Change the poacher/gamekeeper mindset. In many organizations, a deep divide exists between central technical and standards functions and the local teams that deliver maintenance activities in the field. This divide often fosters a culture of mutual blame when standards, efficiency, or safety goals are not met. Repairing this disconnect requires the establishment of shared objectives and collective responsibility focused on optimizing standards and practices, combined with a user-centric approach to problem solving that ultimately helps on-the-ground adoption. A further enhancement in this approach can be the inclusion of trusted supply chain expertise, creating high-performing public-private partnerships that deliver repeatable work under shared incentives and targets. Such arrangements lead to better commercial outcomes through improved use of public and private workforces and support long-term thinking, innovation, and investment. Importantly, they help capture the knowledge and best practices developed across the system.
Together, these six priorities offer a path to a safer, more efficient, and more resilient rail network.
Figure 2. Six priorities to crack the rail maintenance nut
Conclusion
HOW TO MOVE FORWARD
There is no easy shortcut to making the above priorities happen. Top leadership commitment and management resolve are essential to push through the required shift away from reactive firefighting to strategic management. The essential prerequisites are:
Develop and commit to a long-term vision and strategy to support the progressive push of data-driven approaches, such as condition-based and predictive maintenance, and the use of new technology, automation, and AI tools and solutions. As well as describing the case for change, the strategy must further detail the means to measure performance and progress. It should include supplier incentives and be tested, proven, and fully implemented over a multiyear timeframe with board sponsorship, support, and funding.

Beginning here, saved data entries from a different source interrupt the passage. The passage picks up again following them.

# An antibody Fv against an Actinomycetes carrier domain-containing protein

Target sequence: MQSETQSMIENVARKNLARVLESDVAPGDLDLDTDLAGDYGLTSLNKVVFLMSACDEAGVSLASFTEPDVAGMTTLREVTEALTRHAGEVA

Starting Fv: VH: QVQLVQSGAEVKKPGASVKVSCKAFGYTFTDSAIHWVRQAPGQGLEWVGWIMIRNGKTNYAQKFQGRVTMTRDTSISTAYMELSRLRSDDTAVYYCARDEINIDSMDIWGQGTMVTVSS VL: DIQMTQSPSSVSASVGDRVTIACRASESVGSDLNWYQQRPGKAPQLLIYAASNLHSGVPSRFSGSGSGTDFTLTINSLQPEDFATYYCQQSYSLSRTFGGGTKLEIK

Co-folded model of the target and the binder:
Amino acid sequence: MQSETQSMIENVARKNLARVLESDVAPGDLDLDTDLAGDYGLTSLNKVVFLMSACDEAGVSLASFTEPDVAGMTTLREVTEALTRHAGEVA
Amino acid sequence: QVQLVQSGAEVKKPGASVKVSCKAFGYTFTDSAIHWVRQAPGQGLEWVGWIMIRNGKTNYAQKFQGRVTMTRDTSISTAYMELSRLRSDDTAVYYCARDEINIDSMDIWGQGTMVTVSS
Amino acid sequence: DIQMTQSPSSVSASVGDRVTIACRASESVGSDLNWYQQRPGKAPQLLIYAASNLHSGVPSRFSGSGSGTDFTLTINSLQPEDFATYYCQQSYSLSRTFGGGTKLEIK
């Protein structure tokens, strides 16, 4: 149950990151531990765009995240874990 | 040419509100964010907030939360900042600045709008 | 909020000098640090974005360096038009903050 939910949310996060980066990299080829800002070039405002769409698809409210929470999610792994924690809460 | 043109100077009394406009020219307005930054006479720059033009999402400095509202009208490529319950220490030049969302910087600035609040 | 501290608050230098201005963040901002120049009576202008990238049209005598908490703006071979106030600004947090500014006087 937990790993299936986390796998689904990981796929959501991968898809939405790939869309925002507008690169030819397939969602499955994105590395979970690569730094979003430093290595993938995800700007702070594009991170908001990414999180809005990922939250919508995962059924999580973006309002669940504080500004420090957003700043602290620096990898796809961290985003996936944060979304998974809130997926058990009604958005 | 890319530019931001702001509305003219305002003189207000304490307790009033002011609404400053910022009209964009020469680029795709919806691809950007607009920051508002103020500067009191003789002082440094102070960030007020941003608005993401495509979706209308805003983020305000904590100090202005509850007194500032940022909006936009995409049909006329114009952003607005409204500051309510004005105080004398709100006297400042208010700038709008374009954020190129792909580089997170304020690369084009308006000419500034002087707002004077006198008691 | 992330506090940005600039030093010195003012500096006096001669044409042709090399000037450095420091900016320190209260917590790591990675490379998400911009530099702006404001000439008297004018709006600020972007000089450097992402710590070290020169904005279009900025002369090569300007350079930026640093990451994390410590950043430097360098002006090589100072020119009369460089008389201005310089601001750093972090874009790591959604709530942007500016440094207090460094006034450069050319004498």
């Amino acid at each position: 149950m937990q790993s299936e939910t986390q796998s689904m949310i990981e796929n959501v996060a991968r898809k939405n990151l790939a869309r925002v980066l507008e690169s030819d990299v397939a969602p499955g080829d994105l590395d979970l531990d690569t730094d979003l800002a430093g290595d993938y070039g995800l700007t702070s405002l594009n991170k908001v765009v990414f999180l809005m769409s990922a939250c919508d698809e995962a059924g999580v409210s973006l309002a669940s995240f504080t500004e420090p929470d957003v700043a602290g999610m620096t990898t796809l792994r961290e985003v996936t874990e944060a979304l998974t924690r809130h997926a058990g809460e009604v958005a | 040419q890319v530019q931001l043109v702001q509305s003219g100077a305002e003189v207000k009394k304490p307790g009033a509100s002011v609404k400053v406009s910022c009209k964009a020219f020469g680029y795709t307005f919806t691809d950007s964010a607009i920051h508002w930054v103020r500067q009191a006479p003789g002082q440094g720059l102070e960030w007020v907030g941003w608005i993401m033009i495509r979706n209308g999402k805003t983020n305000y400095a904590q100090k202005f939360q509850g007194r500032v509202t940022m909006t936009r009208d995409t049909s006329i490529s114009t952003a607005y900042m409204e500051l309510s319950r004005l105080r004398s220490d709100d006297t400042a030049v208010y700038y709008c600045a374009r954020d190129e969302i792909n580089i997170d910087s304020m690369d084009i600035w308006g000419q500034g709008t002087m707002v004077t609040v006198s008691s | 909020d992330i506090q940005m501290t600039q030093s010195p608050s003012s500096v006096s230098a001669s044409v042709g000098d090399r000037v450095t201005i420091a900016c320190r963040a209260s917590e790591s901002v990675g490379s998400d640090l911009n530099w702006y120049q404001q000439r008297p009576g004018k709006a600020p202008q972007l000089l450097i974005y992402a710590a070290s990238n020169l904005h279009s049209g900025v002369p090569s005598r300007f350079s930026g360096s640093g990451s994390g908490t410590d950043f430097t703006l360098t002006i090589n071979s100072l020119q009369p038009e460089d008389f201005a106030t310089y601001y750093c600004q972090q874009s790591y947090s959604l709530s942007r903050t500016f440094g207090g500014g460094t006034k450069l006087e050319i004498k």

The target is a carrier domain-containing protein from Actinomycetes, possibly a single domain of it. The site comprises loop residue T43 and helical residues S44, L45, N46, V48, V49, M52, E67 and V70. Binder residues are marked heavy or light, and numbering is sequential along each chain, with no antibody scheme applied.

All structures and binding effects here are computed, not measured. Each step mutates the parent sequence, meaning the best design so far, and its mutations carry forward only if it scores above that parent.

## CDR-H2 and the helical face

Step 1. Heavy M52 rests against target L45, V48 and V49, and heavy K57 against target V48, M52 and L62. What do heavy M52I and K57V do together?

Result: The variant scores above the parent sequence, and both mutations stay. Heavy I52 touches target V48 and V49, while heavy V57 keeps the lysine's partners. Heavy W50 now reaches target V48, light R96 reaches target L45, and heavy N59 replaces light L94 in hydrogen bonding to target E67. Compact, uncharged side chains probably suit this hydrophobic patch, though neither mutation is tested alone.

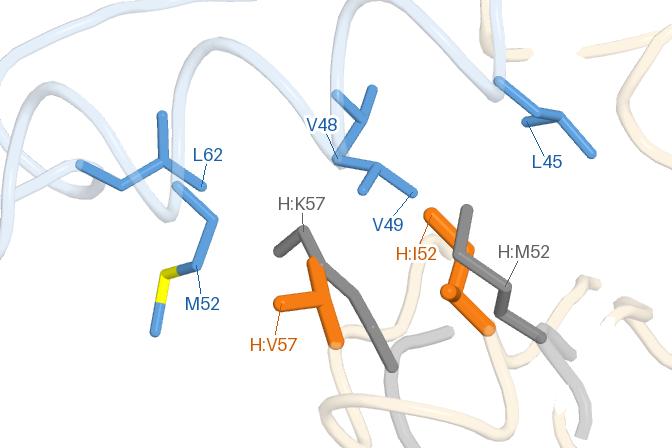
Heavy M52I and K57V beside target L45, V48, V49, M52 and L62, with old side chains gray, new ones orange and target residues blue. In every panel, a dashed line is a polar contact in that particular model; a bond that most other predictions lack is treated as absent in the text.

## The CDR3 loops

Transform the rail operating model (governance, performance management, new shared processes, and incentives) involving central, local, and train operator leadership and ideally including key private sector supply chains. This should ensure aligned objectives and structures, and it should support innovation and relentless focus on resolving challenges and delivering tangible improvements in outcomes. Ideally, this should include bringing together infrastructure owner and train operations teams with shared goals.
Find new ways of engaging with the workforce to jointly achieve better productivity and modernization, while maintaining safety. Strategic engagement with trade unions may be an important aspect of this (e.g., to agree on how to link productivity and modernization to long-term pay deals).
Plan a program of work that includes focused proof-of-concept phases, leading to wider rollout and ensuring that these maintain the focus, sustained and consistent senior sponsorship, supported by good communication and engagement at all levels.
To crack the nut requires bravery, resilience, and persistence — but the prize is worth the effort.